Snacks – vitaweets, fruit, yoghurt. I find though if I have too many snacking options in my drawer, I am always reaching for it so I have to portion control it by bringing it in from home on an as needs basis.
What great suggestions, all! Thanks for adding them :-)
@Madeline Cous-Cous is a great idea … why have I never thought of that?
@Shorty I’m very partial to raw carrot sticks myself, but recognise they’re not everyone’s idea of a tasty office snack… And yes, weighing (or at least having a very good “by eye” idea of the weight of things you commonly eat) is wise!
@Michelle We have similar containers here in the UK, and I use them a lot.
@Sue I know what you mean about snacks. I find that having fairly “boring” ones can help reduce the temptation to constantly pick at them.
I split my working life between home and clinic. Home is easy, but my clinic days tend to be long and I like to eat smaller amounts of food more regularly to keep my energy even-keeled. The bits I do to organise myself are:
I always have breakfast at home, but I usually recommend clients measure their cereal out. Use a small glass, or a certain marking on their bowl – to stop the over-pouring.
For some people carrot sticks, nuts, etc just don’t crack it. They’ll eat the vegetables and then still go looking for sweet, salty or savoury flavours. Popcorn may not be the best possible choice, but it’s better than a packet of chips, a chocolate bar, or a can of coke. And sometimes people just need a better choice.
Shorty, with you on your comments: "what about raw veggies – high in nutrients and low in calories – are much better than pop corn.
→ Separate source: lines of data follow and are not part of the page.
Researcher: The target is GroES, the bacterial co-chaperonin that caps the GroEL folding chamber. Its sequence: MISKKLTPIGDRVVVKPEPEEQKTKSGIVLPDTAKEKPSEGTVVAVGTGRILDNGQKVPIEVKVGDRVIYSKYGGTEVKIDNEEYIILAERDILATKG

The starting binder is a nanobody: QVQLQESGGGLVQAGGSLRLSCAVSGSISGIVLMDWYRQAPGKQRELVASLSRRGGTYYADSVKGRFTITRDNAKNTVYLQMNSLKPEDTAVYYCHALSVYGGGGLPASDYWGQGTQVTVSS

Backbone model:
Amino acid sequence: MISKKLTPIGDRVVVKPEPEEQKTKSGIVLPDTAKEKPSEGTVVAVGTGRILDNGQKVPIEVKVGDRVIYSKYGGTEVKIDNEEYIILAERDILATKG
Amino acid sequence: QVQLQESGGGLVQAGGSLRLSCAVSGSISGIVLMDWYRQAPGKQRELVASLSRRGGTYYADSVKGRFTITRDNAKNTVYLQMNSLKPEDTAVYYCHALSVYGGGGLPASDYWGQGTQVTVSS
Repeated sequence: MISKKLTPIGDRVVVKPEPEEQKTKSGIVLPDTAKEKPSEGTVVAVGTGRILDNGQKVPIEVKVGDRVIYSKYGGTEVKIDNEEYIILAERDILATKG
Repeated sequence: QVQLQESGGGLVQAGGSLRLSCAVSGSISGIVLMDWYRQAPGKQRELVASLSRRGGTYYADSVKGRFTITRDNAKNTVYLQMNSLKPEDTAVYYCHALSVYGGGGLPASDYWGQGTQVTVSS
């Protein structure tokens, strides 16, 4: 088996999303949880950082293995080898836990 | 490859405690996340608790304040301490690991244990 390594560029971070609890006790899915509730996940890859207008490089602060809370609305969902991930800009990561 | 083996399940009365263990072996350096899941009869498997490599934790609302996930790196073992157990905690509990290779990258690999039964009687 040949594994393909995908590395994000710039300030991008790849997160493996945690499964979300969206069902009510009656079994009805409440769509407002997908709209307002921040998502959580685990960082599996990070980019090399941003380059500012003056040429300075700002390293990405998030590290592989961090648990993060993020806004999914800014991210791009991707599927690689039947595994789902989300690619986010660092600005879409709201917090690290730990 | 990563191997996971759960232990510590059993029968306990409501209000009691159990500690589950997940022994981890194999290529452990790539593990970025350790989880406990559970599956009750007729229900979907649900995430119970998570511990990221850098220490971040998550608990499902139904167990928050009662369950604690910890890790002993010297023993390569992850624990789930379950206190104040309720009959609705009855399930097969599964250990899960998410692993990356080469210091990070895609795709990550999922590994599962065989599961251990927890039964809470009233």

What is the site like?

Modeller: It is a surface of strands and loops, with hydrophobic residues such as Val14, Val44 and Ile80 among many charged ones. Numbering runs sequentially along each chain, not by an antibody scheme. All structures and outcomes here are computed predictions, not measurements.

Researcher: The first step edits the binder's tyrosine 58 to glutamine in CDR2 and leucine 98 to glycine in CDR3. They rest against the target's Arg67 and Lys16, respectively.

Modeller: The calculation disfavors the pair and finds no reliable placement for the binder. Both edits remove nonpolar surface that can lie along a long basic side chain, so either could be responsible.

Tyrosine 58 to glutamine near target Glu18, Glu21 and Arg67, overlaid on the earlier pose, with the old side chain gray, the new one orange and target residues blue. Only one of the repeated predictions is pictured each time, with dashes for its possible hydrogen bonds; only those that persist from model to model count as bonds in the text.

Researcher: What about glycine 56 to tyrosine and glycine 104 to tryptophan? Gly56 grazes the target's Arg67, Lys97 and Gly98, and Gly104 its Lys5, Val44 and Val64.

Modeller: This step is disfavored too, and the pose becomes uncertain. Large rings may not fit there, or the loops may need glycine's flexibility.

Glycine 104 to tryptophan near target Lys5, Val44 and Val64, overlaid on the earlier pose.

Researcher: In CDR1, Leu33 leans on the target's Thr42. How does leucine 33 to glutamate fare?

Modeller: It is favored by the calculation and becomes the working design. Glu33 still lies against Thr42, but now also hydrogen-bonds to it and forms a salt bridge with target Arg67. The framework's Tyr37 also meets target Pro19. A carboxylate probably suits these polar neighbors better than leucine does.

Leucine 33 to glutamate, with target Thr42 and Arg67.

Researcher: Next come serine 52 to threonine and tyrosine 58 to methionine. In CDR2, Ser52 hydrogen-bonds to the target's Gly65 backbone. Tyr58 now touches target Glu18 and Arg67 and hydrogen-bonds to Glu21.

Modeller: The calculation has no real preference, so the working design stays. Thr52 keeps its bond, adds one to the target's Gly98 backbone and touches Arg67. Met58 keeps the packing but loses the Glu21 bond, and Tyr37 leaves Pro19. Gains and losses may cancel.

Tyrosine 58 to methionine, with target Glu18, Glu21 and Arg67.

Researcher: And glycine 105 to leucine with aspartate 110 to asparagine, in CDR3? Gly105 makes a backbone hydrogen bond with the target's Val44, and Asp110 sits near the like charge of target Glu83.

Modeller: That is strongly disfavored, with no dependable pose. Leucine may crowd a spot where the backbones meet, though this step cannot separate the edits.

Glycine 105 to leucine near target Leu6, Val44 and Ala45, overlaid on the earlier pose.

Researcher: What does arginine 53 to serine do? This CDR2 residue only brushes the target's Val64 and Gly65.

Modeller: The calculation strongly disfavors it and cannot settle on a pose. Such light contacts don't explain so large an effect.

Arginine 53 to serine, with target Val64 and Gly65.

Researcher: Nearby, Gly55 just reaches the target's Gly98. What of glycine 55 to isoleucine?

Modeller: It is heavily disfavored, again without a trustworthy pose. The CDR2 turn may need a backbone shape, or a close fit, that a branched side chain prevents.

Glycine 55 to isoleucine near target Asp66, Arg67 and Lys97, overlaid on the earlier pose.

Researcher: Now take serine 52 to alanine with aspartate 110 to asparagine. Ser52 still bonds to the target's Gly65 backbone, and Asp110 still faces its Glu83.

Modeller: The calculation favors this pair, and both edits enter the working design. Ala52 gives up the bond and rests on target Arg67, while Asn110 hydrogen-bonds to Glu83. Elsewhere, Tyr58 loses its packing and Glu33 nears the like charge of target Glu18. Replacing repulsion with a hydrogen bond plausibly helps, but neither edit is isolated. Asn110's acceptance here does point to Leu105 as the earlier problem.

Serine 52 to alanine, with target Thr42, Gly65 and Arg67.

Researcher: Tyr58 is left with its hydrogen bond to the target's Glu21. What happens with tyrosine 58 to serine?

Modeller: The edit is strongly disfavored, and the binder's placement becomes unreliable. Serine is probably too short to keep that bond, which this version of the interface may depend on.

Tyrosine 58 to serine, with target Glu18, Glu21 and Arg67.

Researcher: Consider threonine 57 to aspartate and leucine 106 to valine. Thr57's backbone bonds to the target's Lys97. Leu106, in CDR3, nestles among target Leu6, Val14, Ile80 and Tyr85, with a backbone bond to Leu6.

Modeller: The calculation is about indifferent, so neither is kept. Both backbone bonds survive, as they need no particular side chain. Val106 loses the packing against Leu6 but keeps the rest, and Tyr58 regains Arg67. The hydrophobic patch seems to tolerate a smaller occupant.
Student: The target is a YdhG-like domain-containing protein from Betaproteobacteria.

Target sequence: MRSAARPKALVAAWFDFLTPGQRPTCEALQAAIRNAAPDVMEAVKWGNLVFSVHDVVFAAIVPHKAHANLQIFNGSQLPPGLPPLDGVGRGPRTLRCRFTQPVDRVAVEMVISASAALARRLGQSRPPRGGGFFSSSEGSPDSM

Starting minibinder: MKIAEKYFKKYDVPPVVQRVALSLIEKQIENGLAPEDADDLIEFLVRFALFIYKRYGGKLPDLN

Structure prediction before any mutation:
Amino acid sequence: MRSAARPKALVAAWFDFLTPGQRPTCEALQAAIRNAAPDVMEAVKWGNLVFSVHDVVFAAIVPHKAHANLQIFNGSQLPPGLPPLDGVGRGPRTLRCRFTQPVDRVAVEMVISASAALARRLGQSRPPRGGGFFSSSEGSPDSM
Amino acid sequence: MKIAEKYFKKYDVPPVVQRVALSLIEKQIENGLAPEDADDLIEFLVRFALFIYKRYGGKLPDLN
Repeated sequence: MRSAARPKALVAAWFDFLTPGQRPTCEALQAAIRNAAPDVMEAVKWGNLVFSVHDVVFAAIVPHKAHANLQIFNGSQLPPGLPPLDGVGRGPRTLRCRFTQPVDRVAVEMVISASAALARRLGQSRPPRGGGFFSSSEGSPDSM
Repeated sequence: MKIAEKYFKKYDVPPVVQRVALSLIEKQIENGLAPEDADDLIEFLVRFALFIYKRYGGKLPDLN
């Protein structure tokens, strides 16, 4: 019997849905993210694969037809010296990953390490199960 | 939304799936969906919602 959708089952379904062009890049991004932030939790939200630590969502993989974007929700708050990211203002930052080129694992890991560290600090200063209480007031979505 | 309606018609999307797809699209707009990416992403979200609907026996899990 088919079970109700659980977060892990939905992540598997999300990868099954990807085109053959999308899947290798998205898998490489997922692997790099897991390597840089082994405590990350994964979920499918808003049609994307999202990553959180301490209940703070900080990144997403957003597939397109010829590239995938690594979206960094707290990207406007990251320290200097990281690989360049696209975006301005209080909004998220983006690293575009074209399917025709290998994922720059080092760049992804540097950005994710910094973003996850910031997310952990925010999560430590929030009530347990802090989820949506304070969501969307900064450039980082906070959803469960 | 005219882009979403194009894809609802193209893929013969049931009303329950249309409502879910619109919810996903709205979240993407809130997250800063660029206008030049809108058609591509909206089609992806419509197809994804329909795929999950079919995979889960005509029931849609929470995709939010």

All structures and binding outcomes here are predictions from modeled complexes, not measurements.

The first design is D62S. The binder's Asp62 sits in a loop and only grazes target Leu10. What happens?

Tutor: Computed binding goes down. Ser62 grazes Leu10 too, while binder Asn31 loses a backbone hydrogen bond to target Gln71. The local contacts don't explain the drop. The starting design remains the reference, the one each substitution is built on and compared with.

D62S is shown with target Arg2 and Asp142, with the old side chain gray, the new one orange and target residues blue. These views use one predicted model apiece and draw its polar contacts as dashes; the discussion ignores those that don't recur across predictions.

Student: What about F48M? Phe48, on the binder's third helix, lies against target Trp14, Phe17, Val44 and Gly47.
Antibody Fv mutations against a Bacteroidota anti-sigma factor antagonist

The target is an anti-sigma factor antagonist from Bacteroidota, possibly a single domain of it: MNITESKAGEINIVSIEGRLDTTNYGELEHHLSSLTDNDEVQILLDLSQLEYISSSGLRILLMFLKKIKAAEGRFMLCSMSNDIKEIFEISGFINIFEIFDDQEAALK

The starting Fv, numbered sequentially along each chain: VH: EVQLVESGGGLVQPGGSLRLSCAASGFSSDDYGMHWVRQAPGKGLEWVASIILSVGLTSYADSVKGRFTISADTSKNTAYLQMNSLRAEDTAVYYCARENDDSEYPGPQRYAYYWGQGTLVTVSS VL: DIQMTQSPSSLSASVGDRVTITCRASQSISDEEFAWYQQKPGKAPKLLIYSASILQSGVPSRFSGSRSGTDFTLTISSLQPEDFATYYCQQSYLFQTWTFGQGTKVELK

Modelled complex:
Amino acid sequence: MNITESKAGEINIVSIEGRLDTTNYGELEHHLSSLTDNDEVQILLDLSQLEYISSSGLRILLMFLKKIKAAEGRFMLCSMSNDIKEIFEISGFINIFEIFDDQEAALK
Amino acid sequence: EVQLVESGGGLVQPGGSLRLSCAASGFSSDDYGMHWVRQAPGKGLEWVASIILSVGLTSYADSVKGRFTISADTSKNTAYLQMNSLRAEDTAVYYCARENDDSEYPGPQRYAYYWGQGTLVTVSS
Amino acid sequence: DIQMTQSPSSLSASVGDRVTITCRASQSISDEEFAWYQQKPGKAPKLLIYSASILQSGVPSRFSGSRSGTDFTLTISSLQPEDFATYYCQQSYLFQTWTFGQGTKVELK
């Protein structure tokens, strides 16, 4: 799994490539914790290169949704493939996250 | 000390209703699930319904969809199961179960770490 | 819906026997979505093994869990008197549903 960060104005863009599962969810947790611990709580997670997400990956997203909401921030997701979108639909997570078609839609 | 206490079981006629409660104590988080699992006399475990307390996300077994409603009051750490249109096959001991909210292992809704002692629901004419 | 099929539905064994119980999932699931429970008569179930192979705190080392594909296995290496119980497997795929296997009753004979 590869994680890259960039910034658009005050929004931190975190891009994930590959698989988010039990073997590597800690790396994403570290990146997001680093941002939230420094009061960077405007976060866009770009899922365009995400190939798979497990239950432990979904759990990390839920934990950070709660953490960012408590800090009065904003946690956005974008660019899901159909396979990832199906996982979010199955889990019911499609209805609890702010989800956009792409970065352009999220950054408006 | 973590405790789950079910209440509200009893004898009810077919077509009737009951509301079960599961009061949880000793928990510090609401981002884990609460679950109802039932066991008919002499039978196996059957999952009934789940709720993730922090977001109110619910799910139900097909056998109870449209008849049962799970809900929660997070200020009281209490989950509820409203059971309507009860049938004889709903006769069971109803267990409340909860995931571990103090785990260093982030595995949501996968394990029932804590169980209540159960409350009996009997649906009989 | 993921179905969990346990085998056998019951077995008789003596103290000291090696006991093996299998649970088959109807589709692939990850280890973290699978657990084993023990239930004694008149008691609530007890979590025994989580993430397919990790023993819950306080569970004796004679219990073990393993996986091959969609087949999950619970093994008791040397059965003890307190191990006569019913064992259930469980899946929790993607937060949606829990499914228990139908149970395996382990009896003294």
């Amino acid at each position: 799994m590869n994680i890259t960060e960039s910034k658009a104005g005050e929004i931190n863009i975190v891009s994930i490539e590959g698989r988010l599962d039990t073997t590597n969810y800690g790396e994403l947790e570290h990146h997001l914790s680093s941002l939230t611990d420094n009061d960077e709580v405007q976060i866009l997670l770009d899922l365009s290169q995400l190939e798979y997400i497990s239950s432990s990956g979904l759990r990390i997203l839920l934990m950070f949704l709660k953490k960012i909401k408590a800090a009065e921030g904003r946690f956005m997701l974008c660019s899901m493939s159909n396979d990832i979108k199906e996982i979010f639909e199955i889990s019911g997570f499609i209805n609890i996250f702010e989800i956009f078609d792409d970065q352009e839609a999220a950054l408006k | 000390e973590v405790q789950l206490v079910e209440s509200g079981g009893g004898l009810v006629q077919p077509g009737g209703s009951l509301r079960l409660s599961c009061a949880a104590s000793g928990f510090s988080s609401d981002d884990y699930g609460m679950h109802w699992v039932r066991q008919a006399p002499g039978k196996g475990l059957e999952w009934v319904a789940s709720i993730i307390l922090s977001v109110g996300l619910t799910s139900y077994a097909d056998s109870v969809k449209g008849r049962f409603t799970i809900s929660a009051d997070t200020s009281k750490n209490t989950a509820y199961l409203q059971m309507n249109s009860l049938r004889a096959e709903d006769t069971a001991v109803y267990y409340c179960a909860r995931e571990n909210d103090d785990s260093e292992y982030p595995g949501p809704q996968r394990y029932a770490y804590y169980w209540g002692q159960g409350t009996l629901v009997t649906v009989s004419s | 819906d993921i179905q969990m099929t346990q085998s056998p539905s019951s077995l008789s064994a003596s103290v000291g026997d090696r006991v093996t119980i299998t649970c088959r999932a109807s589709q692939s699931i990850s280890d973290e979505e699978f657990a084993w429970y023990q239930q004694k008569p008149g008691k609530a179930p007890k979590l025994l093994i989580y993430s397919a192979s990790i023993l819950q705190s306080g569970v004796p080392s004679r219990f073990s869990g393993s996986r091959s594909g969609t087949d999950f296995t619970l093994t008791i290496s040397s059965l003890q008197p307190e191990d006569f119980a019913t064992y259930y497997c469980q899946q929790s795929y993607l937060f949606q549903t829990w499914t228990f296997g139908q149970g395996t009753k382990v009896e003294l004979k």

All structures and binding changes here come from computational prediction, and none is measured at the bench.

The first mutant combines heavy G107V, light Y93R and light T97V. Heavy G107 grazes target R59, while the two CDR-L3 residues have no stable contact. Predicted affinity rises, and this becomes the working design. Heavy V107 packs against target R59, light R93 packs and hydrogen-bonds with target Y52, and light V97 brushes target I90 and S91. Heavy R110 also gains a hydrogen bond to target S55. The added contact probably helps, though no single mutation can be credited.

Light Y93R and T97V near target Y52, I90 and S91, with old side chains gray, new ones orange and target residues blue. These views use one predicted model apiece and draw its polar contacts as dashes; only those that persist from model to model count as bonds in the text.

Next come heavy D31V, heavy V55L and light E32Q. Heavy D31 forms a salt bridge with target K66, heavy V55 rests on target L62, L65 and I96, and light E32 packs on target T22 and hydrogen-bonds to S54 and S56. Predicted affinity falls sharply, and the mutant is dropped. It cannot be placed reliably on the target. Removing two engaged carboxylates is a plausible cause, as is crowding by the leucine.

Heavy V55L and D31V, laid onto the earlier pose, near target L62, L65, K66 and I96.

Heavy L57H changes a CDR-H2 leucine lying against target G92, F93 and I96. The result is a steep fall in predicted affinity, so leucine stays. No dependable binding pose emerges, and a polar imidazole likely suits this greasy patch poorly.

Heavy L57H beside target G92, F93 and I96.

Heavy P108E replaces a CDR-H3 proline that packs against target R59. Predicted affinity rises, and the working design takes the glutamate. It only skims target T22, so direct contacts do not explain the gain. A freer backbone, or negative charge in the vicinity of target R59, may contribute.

nuts – in small servings too also pack a good nutrient punch."
I love my almonds! Raw or roasted, they’re just so yum! A handful of almonds, an apple or half-handful of dried apricots and a couple of sesame seed Vita Wheats with low-fat cottage cheese. I’m done!
But, in saying this. I am also impartial to some air-popped popcorn (low sodium).
Although people might not have the time (and admittedly a lot of the time I don’t), my most common would be some carrot sticks and three slices of wholegrain toast with Vegemite on the bottom and low-fat cottage cheese on top!
Oh, and I LOVE my green tea – so I usually have a cup of this to wash it all down!
Paul – another cottage cheese and vegemite reader. A couple of other readers commented about this combination, so I gave it a go. But it’s not for me. My preference is for cottage cheese and a scraping of mustard.
Ha, ha, ha. I don’t know what it is about the combination, Kathryn.
I love it especially with a fresh sourdough loaf. Yum! Cottage cheese and scraping of mustard I will have to try!